One such option is converting natural gas to liquid methanol. The United States already has large-scale industrial methanol production, and issues with using methanol as a transportation fuel are similar to those for ethanol (i.e., modest changes to engines because of its corrosive nature and building an appropriate distribution infrastructure). While methanol has emissions comparable to those of petroleum-derived fuels, it is significantly less expensive than gasoline on an energy equivalent basis. At a $4.00/MMBtu natural gas price, methanol production costs are about $1.30 for the energy equivalent of a gallon of gasoline. This is well below the gasoline production cost at today's oil prices.
Considering the importance of natural gas to the nation's economy, its ability to serve as a long-term bridge to a low-carbon energy future, and opportunities for improved utilization of gas resources, an increase is in order in the level of both public and cooperative public/private research and development funding.
Historically, public/private R&D played an important role in developing unconventional natural gas resources. Going forward, there are numerous R&D opportunities to address key objectives for natural gas supply and usage, including:
The administration and Congress should support a broad natural gas R&D program both through a renewed U.S. Department of Energy effort weighted toward basic research, and a complementary industry-led public/private program weighted toward applied R&D.

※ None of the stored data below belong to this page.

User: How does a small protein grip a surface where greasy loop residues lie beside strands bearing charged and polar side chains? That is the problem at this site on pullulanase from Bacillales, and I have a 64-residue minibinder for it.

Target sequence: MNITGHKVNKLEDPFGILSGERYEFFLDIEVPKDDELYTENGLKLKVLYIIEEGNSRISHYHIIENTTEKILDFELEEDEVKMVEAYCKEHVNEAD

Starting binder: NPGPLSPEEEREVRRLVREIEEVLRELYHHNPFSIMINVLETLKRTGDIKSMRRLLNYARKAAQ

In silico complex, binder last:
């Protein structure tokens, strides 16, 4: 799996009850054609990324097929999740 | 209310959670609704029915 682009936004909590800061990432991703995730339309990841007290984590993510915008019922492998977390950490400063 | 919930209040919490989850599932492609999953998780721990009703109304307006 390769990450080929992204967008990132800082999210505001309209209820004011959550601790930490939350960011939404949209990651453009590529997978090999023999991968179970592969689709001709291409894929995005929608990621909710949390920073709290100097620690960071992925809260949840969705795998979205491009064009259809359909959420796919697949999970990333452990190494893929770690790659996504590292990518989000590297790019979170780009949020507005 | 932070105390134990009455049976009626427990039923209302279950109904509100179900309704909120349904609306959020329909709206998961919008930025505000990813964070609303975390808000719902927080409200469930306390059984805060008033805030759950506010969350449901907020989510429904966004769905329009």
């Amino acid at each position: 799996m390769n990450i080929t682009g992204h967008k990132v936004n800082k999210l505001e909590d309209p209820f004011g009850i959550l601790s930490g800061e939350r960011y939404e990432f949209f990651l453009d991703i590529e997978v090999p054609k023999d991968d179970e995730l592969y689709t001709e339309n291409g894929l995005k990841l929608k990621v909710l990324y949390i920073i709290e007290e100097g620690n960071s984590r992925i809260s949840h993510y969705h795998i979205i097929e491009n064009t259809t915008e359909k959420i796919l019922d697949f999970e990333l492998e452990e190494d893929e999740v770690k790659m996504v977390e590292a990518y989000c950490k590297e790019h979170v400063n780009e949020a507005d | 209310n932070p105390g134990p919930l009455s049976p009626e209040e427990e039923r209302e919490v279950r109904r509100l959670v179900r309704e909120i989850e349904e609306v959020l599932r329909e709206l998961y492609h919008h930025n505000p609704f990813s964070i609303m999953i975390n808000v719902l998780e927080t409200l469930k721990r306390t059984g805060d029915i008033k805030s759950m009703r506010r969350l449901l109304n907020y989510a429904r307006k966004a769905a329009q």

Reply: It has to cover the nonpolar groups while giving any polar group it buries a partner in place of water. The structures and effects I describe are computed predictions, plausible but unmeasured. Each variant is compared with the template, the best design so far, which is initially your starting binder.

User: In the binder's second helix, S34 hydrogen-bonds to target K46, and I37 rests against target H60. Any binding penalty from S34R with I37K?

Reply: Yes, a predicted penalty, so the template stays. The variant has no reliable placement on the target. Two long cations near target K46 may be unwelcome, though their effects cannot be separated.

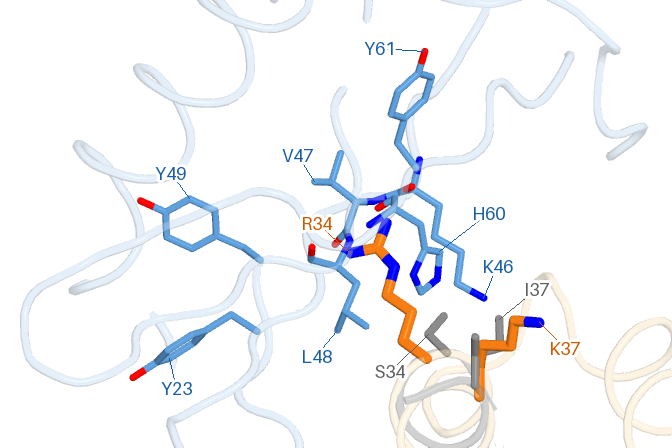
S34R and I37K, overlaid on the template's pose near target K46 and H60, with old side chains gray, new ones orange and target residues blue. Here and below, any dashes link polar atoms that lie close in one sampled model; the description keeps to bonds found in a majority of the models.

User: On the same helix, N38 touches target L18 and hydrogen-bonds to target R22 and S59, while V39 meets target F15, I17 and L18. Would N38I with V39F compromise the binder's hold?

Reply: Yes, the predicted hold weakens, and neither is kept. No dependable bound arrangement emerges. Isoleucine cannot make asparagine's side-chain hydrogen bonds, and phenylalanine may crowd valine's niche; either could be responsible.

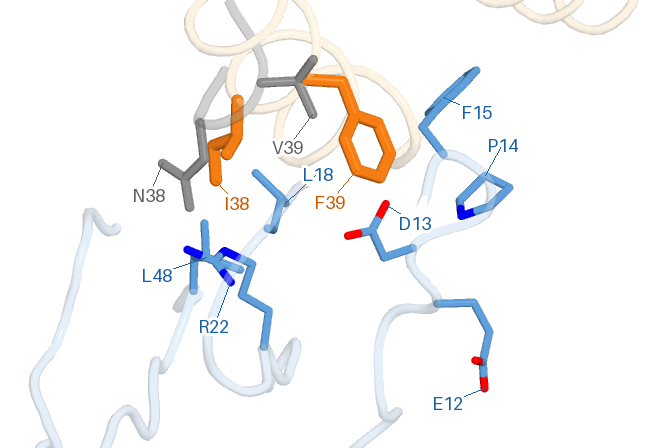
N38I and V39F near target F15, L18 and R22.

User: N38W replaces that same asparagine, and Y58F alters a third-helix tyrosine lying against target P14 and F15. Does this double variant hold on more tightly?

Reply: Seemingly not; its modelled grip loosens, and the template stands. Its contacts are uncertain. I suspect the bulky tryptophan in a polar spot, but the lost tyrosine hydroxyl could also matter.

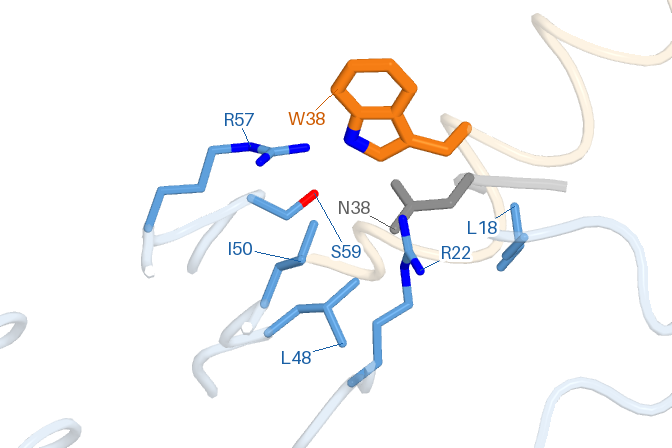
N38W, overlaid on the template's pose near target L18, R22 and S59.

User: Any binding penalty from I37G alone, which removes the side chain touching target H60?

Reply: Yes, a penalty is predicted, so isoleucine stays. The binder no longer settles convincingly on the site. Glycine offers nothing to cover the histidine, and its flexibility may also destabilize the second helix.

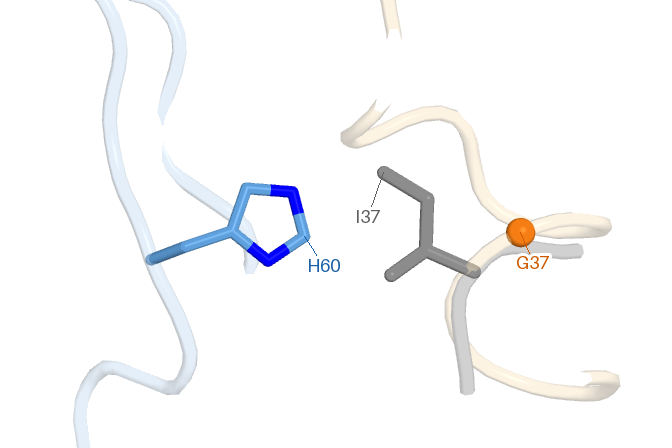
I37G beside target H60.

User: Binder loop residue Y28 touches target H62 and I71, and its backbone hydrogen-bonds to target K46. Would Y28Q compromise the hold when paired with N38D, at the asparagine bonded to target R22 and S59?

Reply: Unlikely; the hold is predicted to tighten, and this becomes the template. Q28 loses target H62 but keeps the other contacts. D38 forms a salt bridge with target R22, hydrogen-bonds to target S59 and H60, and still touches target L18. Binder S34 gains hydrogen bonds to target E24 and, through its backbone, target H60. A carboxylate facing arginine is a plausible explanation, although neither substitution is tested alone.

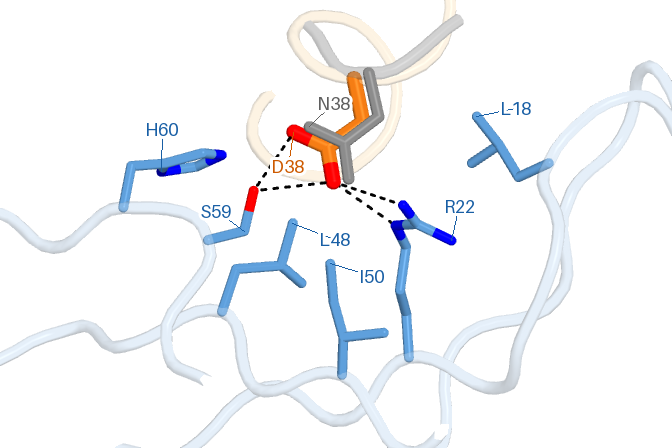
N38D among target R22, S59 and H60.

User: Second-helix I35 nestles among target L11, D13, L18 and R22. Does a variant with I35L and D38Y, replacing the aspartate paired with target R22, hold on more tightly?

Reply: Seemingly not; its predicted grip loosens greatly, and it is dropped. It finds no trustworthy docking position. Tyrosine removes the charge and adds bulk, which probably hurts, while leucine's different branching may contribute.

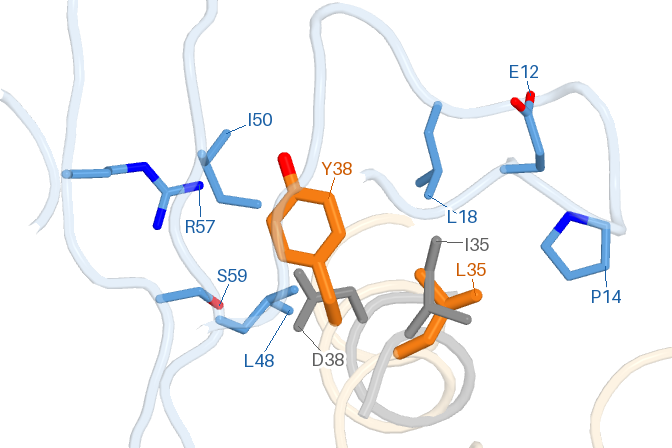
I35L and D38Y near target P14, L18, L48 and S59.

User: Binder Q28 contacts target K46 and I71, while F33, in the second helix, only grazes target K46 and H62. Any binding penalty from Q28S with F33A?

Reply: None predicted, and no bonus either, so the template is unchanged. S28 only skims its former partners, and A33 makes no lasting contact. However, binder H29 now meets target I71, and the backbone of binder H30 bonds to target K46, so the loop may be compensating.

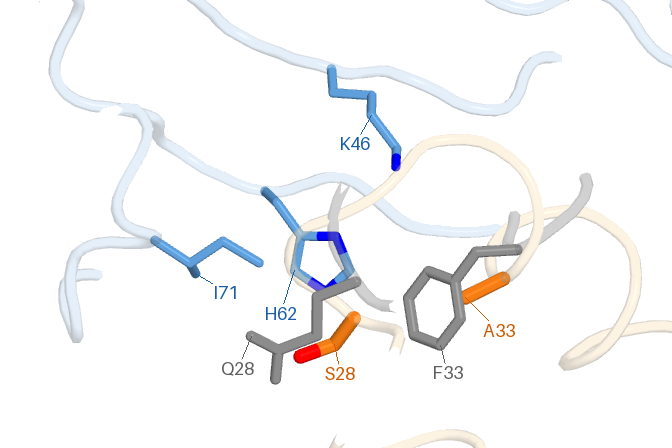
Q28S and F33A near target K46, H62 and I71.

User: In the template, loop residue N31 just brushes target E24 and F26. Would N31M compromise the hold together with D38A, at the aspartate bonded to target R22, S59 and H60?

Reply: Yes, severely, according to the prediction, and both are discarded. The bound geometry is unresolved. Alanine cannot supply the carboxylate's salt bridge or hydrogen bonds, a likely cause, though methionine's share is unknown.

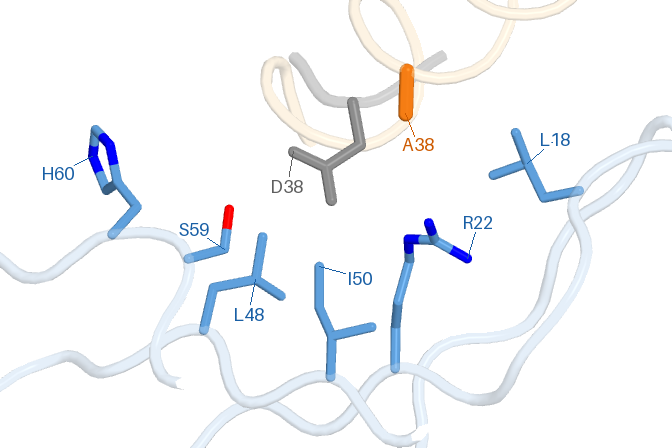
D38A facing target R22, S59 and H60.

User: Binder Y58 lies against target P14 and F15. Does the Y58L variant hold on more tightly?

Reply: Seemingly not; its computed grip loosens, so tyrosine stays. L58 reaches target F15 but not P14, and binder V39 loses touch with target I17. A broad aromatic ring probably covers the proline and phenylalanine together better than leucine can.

The vital role of natural gas is likely to continue to expand in most sectors of the economy under almost all circumstances. The relative importance of natural gas is likely to increase even further in a carbon-constrained market, since it is one of the most cost-effective means by which to maintain energy supplies while reducing emissions. This is particularly true in electricity generation, where natural gas sets the cost benchmark against which all other clean power sources will have to compete to remove marginal CO2 emissions.